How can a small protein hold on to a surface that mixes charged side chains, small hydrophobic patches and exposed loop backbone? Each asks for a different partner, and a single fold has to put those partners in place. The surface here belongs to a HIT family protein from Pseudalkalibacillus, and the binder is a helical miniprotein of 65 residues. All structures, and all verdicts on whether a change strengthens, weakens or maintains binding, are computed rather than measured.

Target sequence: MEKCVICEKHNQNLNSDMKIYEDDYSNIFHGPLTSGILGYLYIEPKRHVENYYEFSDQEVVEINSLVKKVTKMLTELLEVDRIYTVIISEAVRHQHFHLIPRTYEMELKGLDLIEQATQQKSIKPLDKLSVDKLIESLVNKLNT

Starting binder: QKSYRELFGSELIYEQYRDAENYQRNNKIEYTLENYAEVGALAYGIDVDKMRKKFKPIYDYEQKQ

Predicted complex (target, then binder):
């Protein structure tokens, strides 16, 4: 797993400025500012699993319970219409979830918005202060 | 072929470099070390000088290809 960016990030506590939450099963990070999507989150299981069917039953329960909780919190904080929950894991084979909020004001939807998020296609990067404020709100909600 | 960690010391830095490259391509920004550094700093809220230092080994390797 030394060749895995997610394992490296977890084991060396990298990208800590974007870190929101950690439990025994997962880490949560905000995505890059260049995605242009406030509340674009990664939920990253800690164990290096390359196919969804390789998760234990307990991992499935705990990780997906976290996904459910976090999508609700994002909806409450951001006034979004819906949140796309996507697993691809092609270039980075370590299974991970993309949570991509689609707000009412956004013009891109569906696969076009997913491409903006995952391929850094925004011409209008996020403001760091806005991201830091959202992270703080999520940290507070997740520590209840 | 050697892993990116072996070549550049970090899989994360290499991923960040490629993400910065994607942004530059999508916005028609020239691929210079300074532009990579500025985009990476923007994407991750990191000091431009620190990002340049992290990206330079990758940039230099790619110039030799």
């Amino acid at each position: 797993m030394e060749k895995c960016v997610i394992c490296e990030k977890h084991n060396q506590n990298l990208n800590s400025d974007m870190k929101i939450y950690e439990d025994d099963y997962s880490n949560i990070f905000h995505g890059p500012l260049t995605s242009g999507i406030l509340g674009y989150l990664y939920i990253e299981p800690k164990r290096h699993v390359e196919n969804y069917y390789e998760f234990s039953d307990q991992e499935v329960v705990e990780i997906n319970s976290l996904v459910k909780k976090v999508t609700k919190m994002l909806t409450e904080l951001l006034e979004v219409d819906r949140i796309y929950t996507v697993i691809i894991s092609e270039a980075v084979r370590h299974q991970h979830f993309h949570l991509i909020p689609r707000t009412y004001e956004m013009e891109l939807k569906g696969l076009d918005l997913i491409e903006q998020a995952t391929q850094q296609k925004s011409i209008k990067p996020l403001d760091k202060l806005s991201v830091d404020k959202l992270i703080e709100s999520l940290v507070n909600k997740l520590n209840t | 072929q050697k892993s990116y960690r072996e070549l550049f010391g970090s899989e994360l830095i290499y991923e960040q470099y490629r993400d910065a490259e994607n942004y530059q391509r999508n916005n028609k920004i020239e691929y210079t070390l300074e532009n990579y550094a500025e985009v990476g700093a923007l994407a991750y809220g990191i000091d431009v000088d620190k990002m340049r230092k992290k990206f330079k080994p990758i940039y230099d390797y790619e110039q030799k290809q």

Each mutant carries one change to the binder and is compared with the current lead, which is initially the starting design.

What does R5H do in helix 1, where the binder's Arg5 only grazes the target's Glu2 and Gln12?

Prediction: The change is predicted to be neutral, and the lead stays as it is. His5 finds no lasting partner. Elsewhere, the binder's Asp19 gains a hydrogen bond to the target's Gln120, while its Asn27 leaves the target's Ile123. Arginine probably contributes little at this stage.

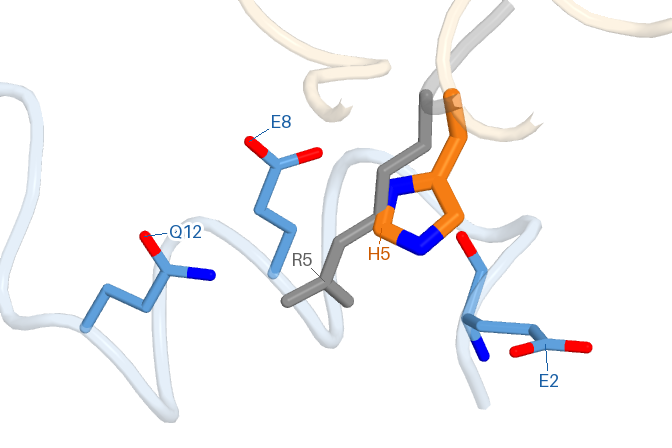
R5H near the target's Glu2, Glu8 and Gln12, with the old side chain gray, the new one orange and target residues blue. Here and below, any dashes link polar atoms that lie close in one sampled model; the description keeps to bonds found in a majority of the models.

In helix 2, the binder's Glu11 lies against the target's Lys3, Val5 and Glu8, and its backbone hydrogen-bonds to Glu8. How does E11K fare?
...
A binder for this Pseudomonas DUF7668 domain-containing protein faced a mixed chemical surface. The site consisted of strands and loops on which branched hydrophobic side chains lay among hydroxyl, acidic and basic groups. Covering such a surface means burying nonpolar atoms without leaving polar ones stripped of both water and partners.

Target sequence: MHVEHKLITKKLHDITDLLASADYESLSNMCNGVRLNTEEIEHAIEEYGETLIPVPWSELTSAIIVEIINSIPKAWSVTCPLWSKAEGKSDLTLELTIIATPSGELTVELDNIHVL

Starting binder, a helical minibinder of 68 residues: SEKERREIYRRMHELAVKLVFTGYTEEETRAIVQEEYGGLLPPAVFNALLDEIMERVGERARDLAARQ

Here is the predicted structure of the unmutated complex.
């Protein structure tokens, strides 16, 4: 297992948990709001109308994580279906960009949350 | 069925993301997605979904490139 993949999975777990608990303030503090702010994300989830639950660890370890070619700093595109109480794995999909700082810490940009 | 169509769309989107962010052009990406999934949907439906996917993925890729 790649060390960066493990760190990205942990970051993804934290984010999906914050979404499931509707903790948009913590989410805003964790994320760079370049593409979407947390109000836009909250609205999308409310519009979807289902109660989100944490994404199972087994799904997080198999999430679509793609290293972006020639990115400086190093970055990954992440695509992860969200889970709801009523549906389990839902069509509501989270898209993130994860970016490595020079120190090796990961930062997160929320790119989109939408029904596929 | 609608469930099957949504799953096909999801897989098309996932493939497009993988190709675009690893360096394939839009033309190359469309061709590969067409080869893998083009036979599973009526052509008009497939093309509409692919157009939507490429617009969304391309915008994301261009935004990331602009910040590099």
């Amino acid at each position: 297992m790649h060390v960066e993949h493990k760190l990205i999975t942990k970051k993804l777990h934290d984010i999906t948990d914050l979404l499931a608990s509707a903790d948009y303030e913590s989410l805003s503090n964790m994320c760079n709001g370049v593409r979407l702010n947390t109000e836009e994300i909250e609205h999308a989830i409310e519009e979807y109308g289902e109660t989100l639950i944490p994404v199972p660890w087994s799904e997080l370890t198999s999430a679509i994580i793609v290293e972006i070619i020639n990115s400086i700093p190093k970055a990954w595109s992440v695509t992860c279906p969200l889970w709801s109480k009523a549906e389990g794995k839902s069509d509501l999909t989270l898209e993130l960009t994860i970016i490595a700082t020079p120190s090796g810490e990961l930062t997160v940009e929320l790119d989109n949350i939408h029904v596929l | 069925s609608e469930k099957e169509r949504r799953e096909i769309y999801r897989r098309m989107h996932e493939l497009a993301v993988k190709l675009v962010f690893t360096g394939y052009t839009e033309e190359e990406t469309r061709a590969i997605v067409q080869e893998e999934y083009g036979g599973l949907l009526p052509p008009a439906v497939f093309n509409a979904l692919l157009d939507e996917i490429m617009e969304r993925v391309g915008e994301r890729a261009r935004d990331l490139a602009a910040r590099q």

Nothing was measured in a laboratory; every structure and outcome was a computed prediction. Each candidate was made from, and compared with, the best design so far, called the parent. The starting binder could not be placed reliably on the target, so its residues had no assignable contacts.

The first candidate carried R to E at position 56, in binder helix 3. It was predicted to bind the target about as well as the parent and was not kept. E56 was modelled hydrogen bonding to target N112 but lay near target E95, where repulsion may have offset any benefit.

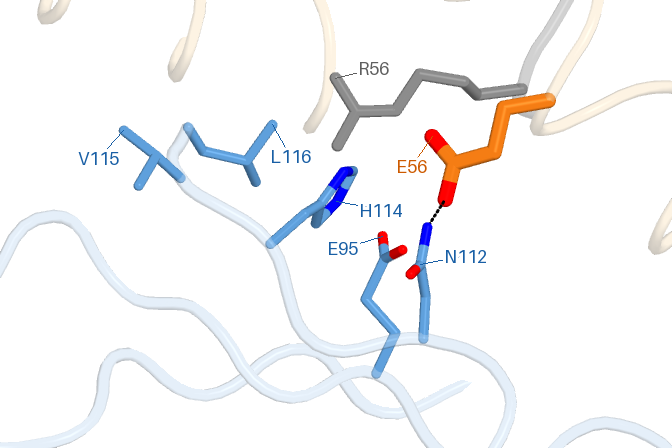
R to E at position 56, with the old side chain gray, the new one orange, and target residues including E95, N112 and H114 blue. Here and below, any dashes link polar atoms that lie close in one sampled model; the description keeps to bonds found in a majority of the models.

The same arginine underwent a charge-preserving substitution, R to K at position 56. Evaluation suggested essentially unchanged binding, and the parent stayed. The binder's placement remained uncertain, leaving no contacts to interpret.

> Task statement
All lines in the listing above from the line containing "How can a small" to the line containing "Predicted complex (target, then", inclusive, should be retyped exactly; no other lines should appear.

> Solution to this problem
How can a small protein hold on to a surface that mixes charged side chains, small hydrophobic patches and exposed loop backbone? Each asks for a different partner, and a single fold has to put those partners in place. The surface here belongs to a HIT family protein from Pseudalkalibacillus, and the binder is a helical miniprotein of 65 residues. All structures, and all verdicts on whether a change strengthens, weakens or maintains binding, are computed rather than measured.

Target sequence: MEKCVICEKHNQNLNSDMKIYEDDYSNIFHGPLTSGILGYLYIEPKRHVENYYEFSDQEVVEINSLVKKVTKMLTELLEVDRIYTVIISEAVRHQHFHLIPRTYEMELKGLDLIEQATQQKSIKPLDKLSVDKLIESLVNKLNT

Starting binder: QKSYRELFGSELIYEQYRDAENYQRNNKIEYTLENYAEVGALAYGIDVDKMRKKFKPIYDYEQKQ

Predicted complex (target, then binder):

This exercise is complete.